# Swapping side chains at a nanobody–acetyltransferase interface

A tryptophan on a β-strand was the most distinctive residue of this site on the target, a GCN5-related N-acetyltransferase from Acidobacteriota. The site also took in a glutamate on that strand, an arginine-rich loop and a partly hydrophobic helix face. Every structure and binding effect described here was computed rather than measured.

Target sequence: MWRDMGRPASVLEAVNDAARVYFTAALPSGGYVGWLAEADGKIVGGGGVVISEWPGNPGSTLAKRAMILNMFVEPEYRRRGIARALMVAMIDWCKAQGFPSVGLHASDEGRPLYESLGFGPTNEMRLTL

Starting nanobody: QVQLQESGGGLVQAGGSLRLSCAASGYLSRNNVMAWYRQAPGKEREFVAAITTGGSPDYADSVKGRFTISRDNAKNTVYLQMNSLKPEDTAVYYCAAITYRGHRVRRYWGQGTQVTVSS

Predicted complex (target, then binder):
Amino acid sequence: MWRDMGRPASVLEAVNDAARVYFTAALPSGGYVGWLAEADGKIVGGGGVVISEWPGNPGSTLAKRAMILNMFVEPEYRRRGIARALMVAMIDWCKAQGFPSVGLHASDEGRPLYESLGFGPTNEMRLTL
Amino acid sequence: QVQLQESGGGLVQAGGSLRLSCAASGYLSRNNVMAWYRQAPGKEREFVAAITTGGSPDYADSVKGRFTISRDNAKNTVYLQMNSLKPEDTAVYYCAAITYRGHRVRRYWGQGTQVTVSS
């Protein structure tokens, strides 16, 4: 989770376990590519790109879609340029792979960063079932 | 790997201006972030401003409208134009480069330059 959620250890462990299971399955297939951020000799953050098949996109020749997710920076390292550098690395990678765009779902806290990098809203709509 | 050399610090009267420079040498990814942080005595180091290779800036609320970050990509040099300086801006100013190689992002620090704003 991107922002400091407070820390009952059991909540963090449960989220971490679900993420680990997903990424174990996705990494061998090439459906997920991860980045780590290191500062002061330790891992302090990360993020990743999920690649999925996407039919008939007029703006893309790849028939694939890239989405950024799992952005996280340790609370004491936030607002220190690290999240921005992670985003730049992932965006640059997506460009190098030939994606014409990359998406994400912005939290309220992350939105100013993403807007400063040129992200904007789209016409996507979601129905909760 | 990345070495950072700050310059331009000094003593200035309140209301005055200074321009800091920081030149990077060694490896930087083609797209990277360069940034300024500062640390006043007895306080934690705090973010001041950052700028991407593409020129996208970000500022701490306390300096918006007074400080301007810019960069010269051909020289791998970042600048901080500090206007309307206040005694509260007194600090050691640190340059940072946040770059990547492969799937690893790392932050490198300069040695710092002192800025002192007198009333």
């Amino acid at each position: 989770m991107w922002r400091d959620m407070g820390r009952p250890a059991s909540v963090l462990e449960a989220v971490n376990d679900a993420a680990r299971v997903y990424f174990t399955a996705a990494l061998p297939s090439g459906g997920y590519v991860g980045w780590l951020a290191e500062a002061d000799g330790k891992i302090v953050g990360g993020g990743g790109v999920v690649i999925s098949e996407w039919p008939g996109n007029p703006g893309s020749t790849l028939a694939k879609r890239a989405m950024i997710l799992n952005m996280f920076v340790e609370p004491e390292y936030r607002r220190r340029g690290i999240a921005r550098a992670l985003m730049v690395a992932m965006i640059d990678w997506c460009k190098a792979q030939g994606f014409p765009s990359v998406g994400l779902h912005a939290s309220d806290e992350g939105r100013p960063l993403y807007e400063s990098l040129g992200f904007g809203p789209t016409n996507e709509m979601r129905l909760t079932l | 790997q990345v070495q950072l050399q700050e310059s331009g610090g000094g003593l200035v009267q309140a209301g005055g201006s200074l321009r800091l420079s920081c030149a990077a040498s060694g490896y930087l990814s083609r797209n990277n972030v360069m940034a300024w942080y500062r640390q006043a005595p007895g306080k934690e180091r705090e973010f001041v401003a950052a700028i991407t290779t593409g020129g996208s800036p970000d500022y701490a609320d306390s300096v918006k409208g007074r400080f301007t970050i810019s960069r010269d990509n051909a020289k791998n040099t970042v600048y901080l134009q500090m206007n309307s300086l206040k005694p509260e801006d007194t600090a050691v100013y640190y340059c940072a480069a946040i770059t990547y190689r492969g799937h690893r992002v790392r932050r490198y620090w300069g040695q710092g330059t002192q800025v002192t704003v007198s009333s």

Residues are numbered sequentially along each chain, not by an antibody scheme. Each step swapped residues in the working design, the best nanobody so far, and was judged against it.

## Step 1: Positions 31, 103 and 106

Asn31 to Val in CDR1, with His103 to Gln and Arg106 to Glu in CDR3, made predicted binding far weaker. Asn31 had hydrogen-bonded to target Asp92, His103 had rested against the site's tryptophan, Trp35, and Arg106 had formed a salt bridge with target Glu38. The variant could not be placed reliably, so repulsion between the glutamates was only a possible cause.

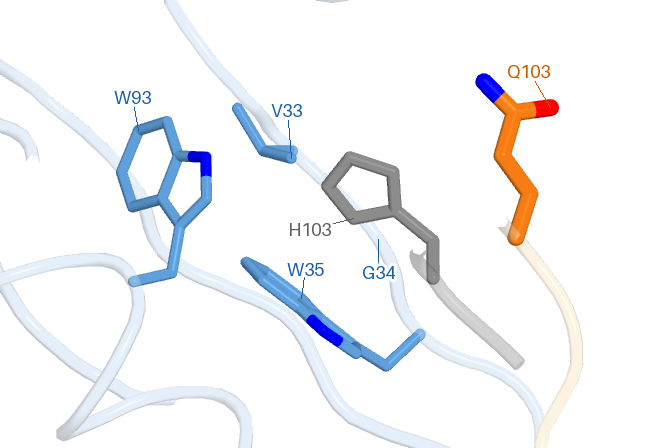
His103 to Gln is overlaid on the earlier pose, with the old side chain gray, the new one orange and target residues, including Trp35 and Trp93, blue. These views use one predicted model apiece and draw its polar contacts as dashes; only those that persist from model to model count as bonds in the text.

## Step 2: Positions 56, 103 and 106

___

◆ **WHAT IS REQUIRED**:
Show every line above in which the word "side" is found.

◆ **PROBLEM SOLUTION**:
# Swapping side chains at a nanobody–acetyltransferase interface
His103 to Gln is overlaid on the earlier pose, with the old side chain gray, the new one orange and target residues, including Trp35 and Trp93, blue. These views use one predicted model apiece and draw its polar contacts as dashes; only those that persist from model to model count as bonds in the text.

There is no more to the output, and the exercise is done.